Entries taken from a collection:
┌────────

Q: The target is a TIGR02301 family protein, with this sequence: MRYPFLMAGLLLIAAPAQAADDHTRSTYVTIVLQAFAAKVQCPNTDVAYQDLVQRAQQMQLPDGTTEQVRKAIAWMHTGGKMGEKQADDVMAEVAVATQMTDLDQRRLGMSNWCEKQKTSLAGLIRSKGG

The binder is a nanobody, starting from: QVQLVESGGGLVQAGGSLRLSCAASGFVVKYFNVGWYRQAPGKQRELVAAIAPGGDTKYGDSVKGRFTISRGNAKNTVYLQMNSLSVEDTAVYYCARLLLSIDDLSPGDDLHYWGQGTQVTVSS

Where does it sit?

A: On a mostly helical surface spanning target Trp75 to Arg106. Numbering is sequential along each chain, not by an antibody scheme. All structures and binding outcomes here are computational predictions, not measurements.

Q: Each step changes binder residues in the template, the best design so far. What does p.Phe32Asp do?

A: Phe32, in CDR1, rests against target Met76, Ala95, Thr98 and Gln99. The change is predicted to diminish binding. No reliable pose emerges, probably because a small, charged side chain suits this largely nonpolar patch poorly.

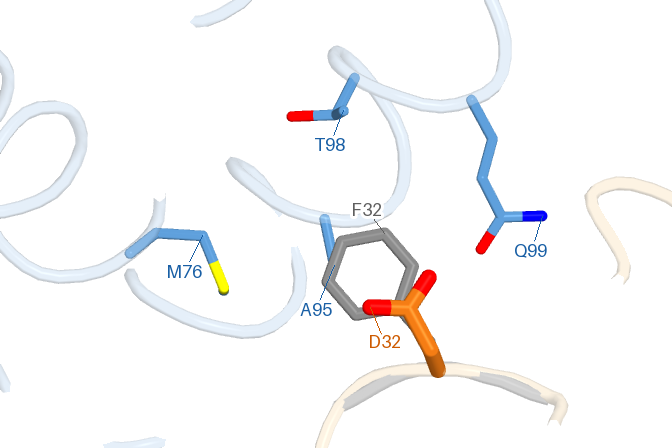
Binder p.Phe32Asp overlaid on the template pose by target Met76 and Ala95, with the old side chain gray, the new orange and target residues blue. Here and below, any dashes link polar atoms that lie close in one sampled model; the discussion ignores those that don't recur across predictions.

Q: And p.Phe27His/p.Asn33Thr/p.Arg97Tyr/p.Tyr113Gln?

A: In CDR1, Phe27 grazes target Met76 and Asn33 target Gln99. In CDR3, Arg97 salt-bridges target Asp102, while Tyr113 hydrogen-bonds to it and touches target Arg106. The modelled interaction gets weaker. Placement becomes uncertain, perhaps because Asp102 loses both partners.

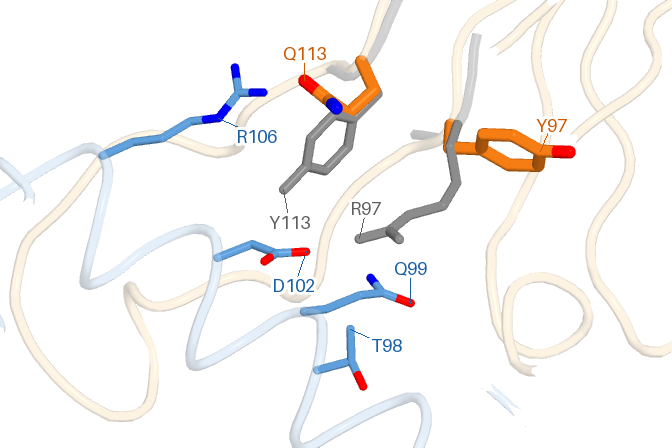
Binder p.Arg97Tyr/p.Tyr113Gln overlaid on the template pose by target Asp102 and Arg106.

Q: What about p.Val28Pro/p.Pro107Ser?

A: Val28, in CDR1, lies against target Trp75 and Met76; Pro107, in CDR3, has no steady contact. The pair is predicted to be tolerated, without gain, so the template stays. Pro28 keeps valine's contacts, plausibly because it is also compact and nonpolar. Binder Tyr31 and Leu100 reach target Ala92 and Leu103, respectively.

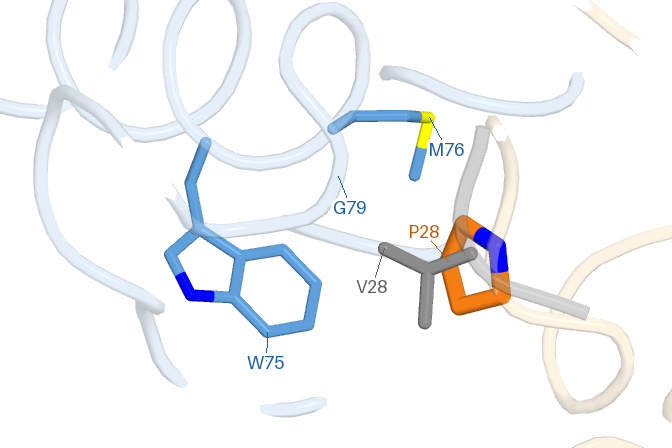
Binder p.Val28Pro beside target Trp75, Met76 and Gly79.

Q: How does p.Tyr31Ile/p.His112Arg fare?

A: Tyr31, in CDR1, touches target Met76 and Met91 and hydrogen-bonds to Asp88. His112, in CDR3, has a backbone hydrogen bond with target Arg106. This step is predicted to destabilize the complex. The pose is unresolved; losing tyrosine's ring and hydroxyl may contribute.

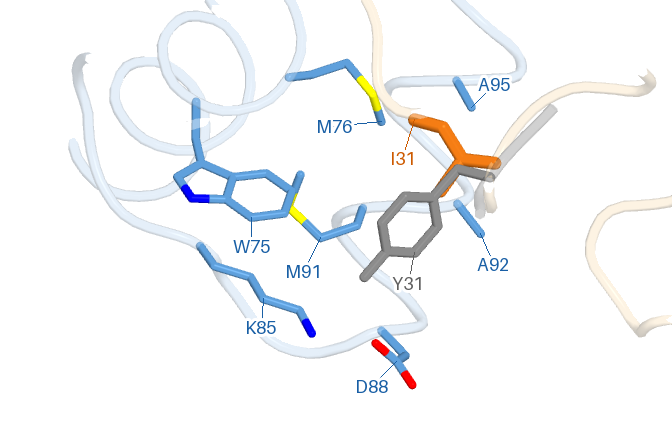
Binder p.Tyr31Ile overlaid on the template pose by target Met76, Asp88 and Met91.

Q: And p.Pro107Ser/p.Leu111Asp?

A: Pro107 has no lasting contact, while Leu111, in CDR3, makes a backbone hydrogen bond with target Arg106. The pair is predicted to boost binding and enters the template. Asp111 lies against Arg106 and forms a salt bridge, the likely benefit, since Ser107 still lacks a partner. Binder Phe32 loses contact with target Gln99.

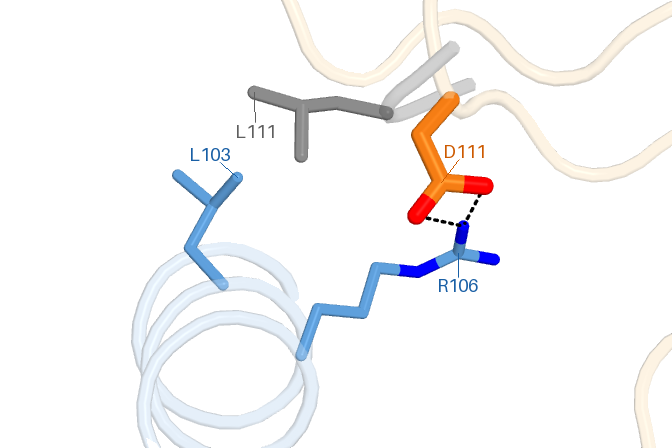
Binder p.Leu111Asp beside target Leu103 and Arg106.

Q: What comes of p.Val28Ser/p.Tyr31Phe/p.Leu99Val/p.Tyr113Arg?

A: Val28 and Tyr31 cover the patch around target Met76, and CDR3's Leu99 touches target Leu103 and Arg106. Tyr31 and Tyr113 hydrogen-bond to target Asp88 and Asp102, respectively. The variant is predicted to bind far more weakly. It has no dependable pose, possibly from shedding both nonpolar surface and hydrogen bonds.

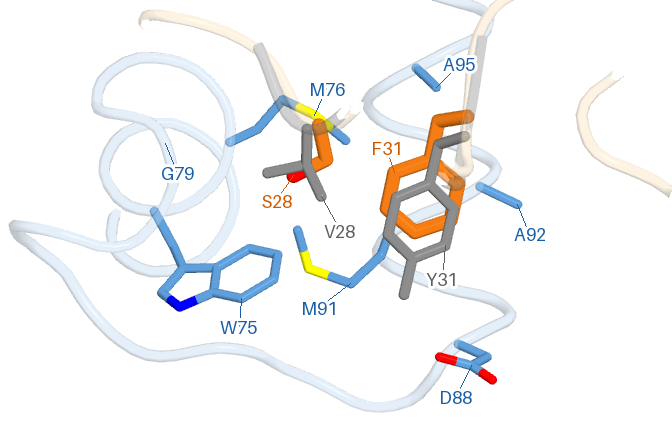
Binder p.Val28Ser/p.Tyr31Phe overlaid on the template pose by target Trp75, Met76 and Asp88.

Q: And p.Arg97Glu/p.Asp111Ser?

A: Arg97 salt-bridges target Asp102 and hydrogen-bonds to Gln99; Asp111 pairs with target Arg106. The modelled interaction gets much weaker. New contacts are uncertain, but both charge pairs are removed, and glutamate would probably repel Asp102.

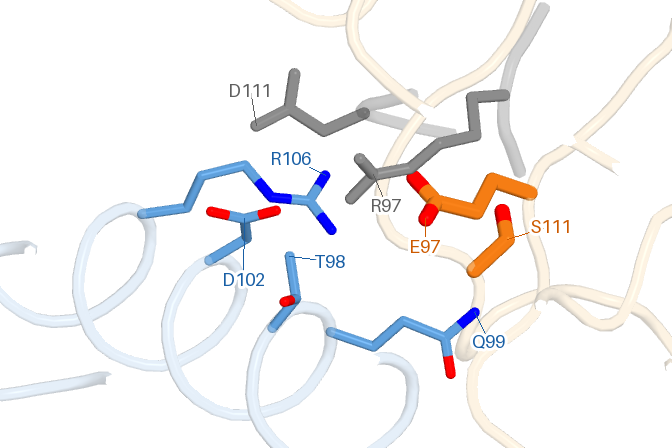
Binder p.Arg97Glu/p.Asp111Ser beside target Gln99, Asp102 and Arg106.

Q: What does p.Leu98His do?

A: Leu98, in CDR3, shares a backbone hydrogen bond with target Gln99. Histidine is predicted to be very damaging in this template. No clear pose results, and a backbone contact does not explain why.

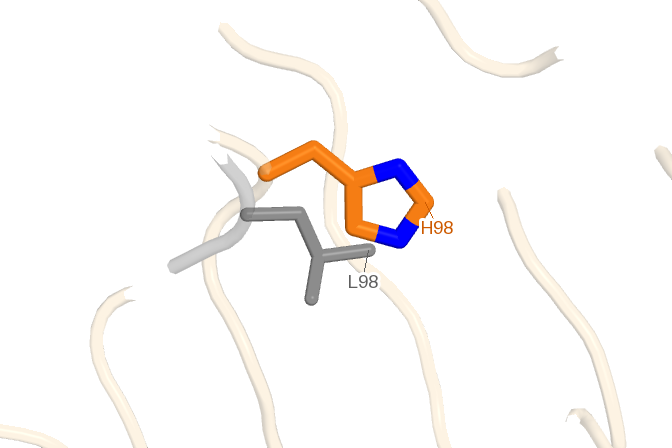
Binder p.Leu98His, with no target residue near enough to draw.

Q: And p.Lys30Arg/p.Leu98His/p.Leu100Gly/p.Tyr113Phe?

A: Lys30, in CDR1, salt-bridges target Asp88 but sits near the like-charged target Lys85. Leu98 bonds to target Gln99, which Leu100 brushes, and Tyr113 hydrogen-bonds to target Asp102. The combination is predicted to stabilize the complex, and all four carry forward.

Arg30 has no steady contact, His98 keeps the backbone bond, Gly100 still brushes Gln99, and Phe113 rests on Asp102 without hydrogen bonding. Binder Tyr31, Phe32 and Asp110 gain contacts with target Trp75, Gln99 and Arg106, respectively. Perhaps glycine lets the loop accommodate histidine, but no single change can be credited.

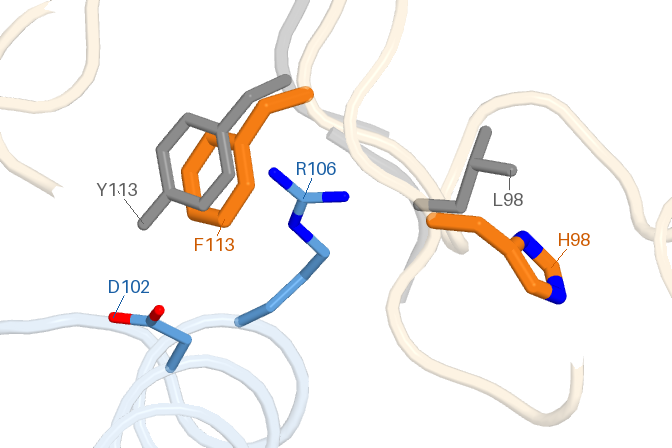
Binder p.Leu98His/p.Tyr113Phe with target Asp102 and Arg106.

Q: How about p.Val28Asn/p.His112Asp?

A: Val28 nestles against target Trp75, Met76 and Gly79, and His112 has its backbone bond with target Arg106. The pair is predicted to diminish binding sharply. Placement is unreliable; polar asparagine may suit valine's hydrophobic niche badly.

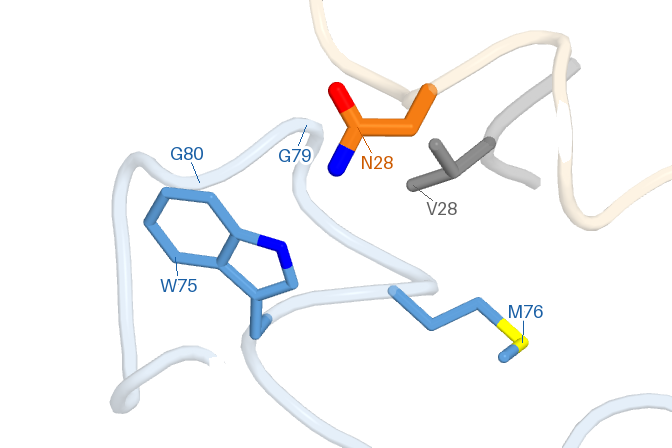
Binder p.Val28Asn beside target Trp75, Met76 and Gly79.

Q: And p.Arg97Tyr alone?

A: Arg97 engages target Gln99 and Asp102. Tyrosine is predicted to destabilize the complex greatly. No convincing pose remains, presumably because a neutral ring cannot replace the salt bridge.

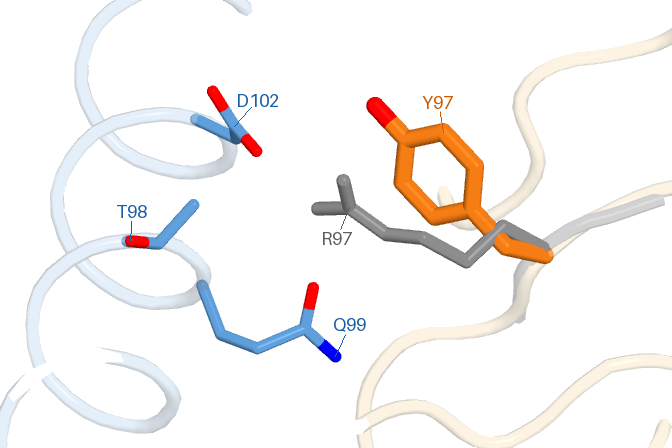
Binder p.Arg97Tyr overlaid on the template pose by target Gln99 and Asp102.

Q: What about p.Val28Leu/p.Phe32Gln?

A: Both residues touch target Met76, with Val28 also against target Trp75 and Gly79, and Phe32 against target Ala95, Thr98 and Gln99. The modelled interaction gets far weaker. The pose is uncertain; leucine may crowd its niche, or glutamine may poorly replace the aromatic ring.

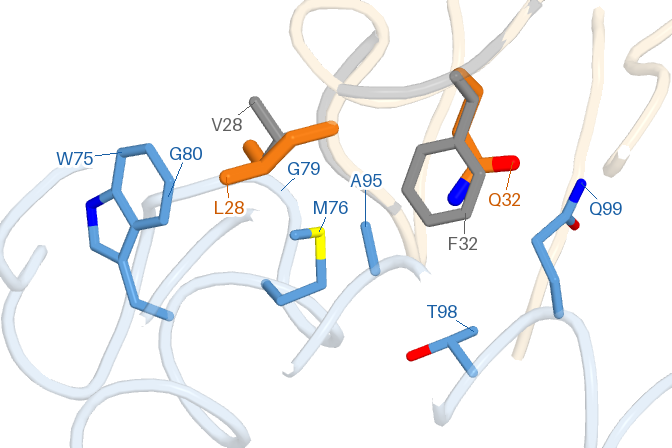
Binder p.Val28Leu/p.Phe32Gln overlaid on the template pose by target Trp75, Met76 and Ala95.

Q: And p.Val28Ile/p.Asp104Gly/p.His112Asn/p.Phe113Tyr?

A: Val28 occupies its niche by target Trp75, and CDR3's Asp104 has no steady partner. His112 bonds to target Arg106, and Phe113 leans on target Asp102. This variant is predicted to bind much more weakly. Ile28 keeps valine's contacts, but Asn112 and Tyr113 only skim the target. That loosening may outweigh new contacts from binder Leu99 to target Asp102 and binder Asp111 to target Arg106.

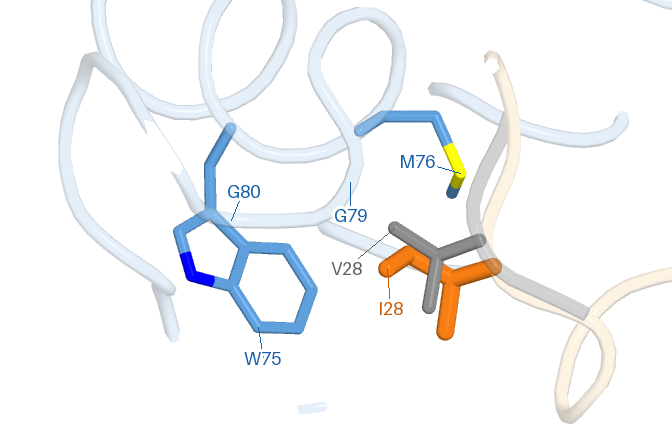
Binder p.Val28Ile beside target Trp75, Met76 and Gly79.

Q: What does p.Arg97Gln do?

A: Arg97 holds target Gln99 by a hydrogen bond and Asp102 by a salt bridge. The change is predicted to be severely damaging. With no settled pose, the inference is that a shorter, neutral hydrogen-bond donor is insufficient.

└────────

**What is required**
Pick out and copy the lines of the entries that hold the string "destabilize".

**Reply**
A: Tyr31, in CDR1, touches target Met76 and Met91 and hydrogen-bonds to Asp88. His112, in CDR3, has a backbone hydrogen bond with target Arg106. This step is predicted to destabilize the complex. The pose is unresolved; losing tyrosine's ring and hydroxyl may contribute.
A: Arg97 engages target Gln99 and Asp102. Tyrosine is predicted to destabilize the complex greatly. No convincing pose remains, presumably because a neutral ring cannot replace the salt bridge.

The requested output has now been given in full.